Rutinitas kerjanya tidak ringan. Ia dan tim dapur mulai memasak sejak pukul dua dini hari, setelah lebih dulu melakukan penyortiran bahan dan pengecekan kualitas bahan pangan. “Kami kerja sekitar 6–8 jam per hari, dan libur seminggu sekali. Meski capek, hati senang karena ini untuk anak-anak,” katanya.

Ia berharap pemerintah tetap melanjutkan program makan bergizi ini, terlepas dari pergantian kepemimpinan nasional. “Kami mohon program ini tidak dihapus. Program ini sangat membantu anak-anak kurang mampu dan membuka lapangan kerja bagi masyarakat seperti kami,” ujarnya penuh harap.

Cerita serupa datang dari Reny M. R. S. Boik (42), Ketua Tim Pengemasan (packaging) di dapur yang sama. Ibu rumah tangga ini mulai bekerja sejak Juni lalu. “Saya senang bisa bantu keluarga dan anak-anak sekolah. Dulu hanya di rumah, sekarang bisa ikut bantu pemerintah dan dapat penghasilan,” tuturnya.

Meski harus bekerja sejak pukul tiga dini hari hingga siang hari, Reni menjalani pekerjaannya dengan semangat. “Kadang capek, tapi senang. Kalau masakannya banyak seperti ayam, bisa pulang sampai jam satu siang. Tapi semua terbayar karena kami merasa berguna,” ucapnya.

Dengan tiga anak yang masih bersekolah—dari SMA hingga SMP—Reni merasa program ini telah memberi dampak langsung pada keluarganya. “Anak-anak saya jadi lebih semangat sekolah, dan saya bisa bantu suami yang kerja serabutan.
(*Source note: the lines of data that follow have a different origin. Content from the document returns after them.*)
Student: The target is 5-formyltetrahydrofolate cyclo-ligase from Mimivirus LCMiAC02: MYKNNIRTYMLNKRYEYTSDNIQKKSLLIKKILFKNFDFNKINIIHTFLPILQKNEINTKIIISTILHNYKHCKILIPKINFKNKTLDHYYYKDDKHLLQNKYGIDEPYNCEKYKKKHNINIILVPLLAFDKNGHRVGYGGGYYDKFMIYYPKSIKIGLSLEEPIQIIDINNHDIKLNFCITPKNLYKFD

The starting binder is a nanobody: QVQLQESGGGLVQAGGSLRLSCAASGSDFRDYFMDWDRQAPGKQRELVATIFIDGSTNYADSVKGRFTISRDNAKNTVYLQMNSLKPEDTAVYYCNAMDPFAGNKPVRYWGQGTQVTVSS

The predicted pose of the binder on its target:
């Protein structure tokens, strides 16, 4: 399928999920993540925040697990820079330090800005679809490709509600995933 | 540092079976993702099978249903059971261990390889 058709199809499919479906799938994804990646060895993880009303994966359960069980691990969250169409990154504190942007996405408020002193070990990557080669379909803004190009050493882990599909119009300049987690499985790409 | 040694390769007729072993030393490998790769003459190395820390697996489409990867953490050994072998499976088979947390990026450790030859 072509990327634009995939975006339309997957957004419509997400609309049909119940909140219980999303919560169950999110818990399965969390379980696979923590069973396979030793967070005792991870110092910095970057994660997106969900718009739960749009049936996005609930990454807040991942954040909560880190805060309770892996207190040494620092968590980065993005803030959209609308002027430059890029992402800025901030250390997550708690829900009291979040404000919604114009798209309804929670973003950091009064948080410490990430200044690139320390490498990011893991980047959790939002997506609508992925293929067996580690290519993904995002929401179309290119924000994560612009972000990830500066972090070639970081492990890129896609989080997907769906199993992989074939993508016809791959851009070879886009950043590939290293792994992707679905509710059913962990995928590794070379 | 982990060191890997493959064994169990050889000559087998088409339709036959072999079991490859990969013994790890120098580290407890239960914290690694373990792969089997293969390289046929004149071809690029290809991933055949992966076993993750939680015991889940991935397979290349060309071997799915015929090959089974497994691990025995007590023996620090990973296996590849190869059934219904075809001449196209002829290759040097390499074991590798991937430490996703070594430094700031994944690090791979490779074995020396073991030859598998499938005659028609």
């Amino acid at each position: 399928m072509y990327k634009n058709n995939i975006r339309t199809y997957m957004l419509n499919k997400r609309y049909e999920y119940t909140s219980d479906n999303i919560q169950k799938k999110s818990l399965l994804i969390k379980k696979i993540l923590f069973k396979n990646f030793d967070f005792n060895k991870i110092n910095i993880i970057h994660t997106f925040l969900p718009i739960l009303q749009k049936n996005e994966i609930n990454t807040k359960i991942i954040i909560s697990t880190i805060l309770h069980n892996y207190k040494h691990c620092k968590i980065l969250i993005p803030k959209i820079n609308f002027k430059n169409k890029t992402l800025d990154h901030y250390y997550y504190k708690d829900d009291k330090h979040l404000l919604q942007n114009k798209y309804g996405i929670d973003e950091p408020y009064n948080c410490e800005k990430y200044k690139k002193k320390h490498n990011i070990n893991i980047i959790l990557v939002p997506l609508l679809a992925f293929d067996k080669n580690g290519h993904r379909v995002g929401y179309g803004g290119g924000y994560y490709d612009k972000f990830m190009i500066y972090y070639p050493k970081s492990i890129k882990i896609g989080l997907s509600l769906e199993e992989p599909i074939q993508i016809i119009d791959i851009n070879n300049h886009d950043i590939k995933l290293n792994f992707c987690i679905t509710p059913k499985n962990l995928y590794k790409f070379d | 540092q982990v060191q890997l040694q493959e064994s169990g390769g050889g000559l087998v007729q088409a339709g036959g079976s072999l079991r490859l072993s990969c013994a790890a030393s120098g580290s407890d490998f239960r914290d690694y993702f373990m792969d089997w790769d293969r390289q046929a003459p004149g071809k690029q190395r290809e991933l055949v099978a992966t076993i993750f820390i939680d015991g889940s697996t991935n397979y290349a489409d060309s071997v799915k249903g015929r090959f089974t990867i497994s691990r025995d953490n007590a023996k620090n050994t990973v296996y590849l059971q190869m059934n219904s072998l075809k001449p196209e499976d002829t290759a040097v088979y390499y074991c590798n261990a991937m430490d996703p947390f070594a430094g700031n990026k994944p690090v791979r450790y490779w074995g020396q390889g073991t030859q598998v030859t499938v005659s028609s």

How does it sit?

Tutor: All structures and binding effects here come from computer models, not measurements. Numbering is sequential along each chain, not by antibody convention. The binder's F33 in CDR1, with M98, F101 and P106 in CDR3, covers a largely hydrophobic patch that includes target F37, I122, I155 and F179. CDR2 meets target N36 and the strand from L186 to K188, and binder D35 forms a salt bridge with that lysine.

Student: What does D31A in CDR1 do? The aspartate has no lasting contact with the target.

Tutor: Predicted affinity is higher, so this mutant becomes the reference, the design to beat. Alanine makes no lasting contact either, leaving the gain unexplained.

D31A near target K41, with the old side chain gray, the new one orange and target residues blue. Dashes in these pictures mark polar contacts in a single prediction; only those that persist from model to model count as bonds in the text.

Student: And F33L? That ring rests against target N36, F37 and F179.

Kami berharap gaji bisa sedikit dinaikkan, dan logistik untuk dapur di Rote Ndao lebih lancar,” ujarnya.

Bagi Yuliana dan Reni, dapur SPPG bukan sekadar tempat bekerja. Di sanalah mereka berkontribusi menjaga generasi muda tetap sehat, berdaya, dan bersemangat belajar. “Program ini bukan hanya soal makan, tapi soal masa depan anak-anak Indonesia,” kata Yuliana menegaskan.

Program MBG di Kabupaten Rote Ndao menjadi contoh nyata bagaimana kebijakan nasional yang dirancang Presiden Prabowo Subianto benar-benar menyentuh masyarakat akar rumput, memperkuat ekonomi keluarga, sekaligus menumbuhkan kesadaran pentingnya gizi bagi pendidikan anak-anak bangsa.